Eliza again looks at him, speechless, and does not stir.

The look is quite lost on him: he eats his apple with a dreamy

expression of happiness, as it is quite a good one.

HIGGINS [a genial afterthought occurring to him] I daresay my mother

could find some chap or other who would do very well--

LIZA. We were above that at the corner of Tottenham Court Road.

HIGGINS [waking up] What do you mean?

LIZA. I sold flowers. I didn't sell myself. Now you've made a lady of

me I'm not fit to sell anything else. I wish you'd left me where you

found me.

HIGGINS [slinging the core of the apple decisively into the grate]

Tosh, Eliza. Don't you insult human relations by dragging all this cant

about buying and selling into it. You needn't marry the fellow if you

don't like him.

LIZA. What else am I to do?

HIGGINS. Oh, lots of things. What about your old idea of a florist's

shop? Pickering could set you up in one: he's lots of money.

[Chuckling] He'll have to pay for all those togs you have been wearing

today; and that, with the hire of the jewellery, will make a big hole

in two hundred pounds. Why, six months ago you would have thought it

the millennium to have a flower shop of your own. Come! you'll be all

right. I must clear off to bed: I'm devilish sleepy. By the way, I came

down for something: I forget what it was.

LIZA. Your slippers.

HIGGINS. Oh yes, of course. You shied them at me. [He picks them up,

and is going out when she rises and speaks to him].

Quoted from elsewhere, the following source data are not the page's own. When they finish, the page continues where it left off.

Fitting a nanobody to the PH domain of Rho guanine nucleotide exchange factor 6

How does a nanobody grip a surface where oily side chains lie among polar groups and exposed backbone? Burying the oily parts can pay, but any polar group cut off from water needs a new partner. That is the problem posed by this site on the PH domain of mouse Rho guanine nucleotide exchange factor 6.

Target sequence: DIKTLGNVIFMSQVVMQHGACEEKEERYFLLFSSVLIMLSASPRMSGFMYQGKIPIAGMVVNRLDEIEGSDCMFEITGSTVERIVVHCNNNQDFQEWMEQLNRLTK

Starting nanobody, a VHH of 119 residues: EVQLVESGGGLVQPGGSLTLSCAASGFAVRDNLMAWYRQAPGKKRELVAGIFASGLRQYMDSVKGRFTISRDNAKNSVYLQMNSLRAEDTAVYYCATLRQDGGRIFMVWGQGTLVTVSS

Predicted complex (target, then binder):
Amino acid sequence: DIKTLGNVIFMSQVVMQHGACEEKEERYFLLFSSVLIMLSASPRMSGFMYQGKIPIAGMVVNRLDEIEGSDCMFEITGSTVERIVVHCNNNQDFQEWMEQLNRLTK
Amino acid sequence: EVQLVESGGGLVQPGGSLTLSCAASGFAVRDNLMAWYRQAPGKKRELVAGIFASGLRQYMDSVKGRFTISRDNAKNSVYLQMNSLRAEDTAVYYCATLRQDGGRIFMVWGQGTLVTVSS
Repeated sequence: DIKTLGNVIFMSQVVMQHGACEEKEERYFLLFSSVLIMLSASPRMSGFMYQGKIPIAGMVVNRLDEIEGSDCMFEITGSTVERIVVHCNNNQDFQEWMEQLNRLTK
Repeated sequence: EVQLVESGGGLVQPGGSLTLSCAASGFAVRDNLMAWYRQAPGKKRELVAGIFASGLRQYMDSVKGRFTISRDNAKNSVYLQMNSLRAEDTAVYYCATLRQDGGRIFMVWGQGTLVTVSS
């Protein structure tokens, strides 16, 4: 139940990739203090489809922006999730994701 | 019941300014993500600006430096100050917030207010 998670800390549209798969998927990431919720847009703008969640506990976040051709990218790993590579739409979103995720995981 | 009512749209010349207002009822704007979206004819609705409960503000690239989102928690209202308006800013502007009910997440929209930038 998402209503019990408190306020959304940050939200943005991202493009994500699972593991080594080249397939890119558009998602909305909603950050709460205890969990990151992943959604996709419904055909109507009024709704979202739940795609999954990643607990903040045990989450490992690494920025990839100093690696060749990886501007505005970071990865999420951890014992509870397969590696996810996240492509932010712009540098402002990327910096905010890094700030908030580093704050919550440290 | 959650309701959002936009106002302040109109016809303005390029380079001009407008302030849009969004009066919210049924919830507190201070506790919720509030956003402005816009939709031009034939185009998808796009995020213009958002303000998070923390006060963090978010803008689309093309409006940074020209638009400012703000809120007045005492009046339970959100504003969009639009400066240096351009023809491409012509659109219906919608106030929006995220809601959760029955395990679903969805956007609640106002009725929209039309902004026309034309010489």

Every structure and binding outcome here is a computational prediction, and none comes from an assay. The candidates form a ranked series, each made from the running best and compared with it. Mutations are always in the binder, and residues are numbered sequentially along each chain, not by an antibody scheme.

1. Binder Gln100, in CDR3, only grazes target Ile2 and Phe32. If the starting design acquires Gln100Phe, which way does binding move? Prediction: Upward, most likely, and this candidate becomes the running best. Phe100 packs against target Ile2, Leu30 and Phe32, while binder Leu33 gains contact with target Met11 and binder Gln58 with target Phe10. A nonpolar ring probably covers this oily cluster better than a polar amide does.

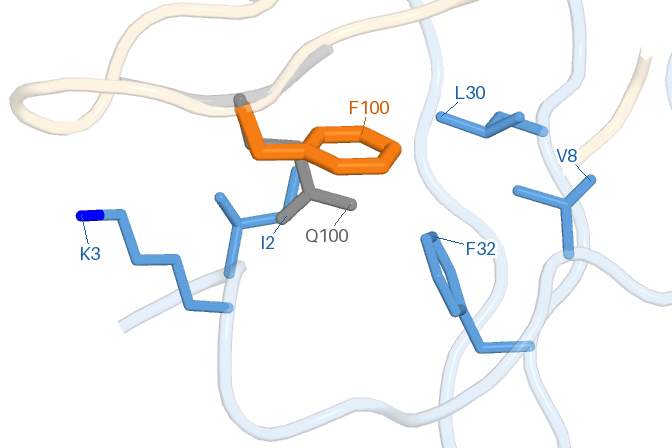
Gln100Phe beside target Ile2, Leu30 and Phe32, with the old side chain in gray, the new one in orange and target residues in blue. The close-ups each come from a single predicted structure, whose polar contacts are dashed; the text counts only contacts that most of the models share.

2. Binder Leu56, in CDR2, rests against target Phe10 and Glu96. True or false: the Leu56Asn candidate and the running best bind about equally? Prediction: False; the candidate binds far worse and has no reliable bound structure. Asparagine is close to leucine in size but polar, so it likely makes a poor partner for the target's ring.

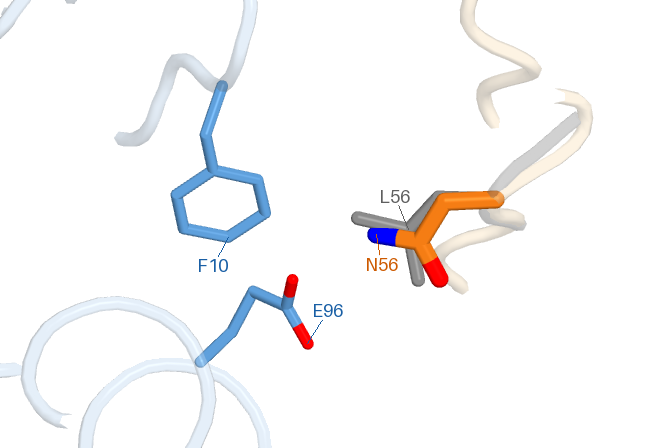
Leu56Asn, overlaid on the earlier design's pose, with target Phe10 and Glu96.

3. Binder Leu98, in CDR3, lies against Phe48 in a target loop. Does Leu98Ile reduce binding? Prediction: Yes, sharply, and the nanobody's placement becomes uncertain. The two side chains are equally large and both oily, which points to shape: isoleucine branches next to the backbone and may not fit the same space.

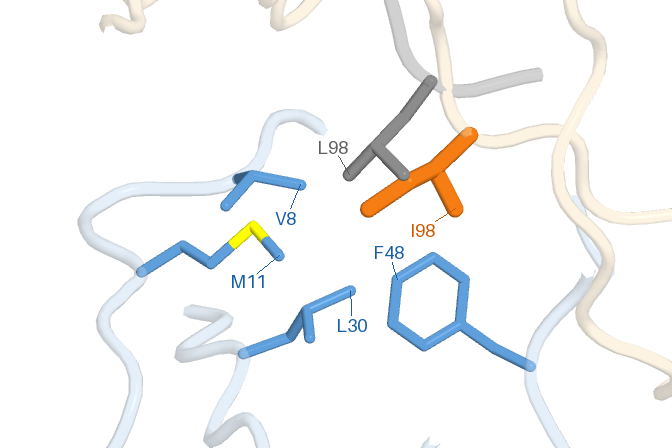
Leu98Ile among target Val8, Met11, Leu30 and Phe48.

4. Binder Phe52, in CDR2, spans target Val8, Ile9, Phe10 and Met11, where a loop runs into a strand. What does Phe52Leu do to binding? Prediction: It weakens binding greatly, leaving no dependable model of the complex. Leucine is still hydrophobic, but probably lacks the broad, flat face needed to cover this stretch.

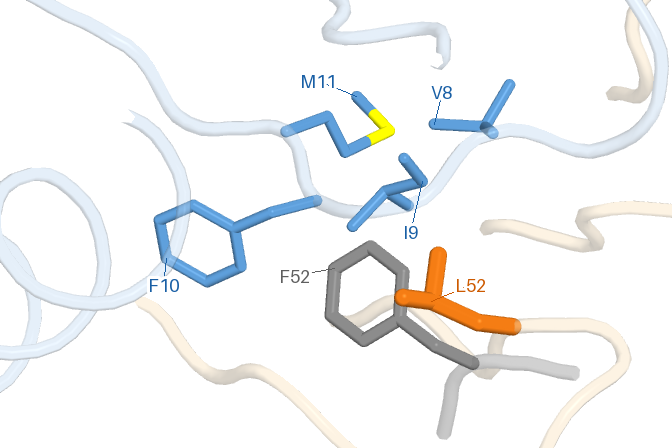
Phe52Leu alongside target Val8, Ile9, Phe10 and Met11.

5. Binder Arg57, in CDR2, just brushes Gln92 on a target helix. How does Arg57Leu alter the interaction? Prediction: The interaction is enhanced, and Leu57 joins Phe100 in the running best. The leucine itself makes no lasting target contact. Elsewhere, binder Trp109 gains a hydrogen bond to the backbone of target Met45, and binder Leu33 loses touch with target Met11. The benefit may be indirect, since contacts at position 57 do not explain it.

LIZA. Before you go, sir--

HIGGINS [dropping the slippers in his surprise at her calling him sir]

Eh?

LIZA. Do my clothes belong to me or to Colonel Pickering?

HIGGINS [coming back into the room as if her question were the very

climax of unreason] What the devil use would they be to Pickering?

LIZA. He might want them for the next girl you pick up to experiment on.

HIGGINS [shocked and hurt] Is THAT the way you feel towards us?

LIZA. I don't want to hear anything more about that. All I want to know

is whether anything belongs to me. My own clothes were burnt.

HIGGINS. But what does it matter? Why need you start bothering about

that in the middle of the night?

LIZA. I want to know what I may take away with me. I don't want to be

accused of stealing.

HIGGINS [now deeply wounded] Stealing! You shouldn't have said that,

Eliza. That shows a want of feeling.